----- Exercise inputs -----

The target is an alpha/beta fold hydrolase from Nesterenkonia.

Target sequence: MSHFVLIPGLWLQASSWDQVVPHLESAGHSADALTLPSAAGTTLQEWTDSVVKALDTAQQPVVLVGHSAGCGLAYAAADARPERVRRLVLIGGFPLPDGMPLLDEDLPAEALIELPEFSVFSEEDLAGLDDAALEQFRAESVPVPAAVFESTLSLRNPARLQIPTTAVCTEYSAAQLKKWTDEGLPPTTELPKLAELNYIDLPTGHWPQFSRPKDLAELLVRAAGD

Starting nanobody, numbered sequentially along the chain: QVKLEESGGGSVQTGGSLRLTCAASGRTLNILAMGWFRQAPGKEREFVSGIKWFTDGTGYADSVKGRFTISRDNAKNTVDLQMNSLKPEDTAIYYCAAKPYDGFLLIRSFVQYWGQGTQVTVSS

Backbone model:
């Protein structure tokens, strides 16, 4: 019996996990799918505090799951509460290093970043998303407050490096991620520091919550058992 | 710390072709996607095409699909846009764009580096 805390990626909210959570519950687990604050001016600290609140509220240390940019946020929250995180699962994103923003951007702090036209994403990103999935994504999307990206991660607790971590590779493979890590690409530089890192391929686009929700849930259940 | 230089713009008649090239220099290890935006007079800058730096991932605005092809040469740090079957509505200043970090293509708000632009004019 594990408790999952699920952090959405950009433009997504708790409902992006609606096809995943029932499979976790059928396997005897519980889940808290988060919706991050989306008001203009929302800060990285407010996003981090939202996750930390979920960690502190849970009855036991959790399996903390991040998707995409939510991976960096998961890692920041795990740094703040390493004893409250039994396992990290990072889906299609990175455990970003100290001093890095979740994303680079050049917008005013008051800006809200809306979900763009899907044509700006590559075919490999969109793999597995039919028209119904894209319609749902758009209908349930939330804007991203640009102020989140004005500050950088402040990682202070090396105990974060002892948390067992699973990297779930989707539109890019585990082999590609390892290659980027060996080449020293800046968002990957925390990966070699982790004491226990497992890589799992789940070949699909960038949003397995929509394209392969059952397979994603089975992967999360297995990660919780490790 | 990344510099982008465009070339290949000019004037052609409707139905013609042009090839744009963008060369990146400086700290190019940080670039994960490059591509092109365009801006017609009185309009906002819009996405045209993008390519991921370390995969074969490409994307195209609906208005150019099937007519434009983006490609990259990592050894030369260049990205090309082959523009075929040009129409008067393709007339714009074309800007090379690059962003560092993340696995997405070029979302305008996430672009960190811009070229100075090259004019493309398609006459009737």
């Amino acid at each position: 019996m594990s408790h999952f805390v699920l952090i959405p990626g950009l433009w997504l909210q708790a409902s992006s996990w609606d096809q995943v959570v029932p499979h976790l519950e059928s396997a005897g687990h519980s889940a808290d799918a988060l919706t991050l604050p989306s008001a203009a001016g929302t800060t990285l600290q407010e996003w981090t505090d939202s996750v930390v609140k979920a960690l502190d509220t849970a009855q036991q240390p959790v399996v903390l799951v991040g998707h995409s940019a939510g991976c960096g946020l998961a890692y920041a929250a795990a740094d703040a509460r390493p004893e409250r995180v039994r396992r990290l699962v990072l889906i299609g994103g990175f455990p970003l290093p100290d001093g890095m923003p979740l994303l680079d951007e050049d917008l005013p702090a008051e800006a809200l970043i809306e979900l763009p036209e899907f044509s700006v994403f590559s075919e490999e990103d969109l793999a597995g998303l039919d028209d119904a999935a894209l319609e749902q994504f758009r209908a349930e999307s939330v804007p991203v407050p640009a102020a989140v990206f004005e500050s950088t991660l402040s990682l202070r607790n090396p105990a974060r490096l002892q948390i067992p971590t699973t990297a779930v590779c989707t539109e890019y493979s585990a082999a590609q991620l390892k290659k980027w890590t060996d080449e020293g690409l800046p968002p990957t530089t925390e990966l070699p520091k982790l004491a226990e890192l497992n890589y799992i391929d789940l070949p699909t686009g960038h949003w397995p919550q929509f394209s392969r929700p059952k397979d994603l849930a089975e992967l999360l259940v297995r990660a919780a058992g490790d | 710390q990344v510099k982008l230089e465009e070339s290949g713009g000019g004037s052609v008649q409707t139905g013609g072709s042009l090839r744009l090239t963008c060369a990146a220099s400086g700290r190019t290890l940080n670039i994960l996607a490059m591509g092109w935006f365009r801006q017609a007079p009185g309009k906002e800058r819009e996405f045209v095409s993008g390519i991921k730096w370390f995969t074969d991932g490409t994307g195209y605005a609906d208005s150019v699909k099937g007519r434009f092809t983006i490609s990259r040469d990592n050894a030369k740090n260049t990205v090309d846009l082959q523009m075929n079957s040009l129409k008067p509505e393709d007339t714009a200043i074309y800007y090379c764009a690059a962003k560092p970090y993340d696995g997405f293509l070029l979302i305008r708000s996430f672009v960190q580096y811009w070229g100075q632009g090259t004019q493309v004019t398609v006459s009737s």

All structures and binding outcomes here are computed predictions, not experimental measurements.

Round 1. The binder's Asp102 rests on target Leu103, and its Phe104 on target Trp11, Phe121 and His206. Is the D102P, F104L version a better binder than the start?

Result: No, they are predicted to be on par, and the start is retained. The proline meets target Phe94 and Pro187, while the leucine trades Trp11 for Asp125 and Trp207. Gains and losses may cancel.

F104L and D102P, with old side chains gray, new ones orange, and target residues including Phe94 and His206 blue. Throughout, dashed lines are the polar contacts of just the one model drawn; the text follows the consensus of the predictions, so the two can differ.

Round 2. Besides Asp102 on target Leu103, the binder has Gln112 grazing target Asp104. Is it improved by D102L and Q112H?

-----
----- Exercise inputs -----

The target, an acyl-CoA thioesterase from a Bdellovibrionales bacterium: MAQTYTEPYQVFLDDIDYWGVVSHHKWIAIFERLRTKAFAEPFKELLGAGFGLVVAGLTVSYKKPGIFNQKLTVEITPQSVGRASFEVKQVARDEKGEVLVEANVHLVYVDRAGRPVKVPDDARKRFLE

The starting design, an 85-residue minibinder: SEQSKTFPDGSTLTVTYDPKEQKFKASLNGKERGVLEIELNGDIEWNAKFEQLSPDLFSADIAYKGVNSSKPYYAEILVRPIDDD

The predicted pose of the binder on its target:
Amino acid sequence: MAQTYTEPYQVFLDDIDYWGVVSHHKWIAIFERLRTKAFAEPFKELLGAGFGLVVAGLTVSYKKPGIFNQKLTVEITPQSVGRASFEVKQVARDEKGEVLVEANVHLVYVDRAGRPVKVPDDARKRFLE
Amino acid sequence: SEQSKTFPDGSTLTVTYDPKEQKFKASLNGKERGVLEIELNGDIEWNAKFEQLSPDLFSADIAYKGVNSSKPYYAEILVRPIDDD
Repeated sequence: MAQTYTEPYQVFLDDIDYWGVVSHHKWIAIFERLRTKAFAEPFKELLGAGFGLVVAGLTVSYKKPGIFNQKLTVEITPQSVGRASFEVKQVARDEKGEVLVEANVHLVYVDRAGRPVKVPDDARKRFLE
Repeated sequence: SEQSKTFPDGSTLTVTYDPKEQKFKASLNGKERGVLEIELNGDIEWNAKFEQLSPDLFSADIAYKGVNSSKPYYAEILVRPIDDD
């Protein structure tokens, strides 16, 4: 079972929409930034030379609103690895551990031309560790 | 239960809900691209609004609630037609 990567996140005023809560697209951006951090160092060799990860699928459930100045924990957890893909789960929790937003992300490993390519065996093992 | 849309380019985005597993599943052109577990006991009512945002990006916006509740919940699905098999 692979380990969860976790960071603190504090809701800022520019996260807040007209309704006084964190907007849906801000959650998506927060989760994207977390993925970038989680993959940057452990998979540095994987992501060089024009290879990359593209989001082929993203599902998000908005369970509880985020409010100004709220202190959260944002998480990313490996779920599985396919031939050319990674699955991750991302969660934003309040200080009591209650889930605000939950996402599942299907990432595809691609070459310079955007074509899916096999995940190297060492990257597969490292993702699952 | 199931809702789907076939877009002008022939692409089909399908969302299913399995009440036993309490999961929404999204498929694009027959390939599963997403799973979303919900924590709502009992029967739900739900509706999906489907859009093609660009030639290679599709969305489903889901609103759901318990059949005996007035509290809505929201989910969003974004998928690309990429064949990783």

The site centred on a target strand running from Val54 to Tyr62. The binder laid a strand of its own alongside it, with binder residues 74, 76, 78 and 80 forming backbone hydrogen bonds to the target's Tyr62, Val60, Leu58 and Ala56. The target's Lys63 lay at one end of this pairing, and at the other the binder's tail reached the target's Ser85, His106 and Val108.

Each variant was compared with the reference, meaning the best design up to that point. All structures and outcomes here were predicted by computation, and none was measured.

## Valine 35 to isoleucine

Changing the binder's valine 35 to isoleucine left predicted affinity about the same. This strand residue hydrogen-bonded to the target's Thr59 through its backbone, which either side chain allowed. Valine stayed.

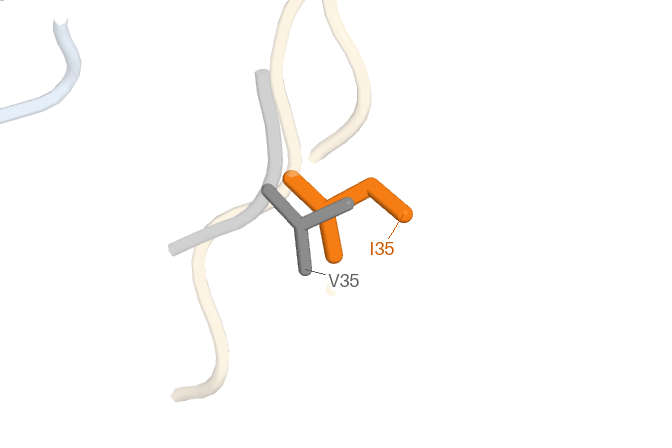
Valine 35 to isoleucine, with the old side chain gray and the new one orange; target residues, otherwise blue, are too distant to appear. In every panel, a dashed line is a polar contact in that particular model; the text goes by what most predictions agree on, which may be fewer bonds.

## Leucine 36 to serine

-----

# What to work on
Display every line of the listing that contains the string "Round".

# Answer space
Round 1. The binder's Asp102 rests on target Leu103, and its Phe104 on target Trp11, Phe121 and His206. Is the D102P, F104L version a better binder than the start?
Round 2. Besides Asp102 on target Leu103, the binder has Gln112 grazing target Asp104. Is it improved by D102L and Q112H?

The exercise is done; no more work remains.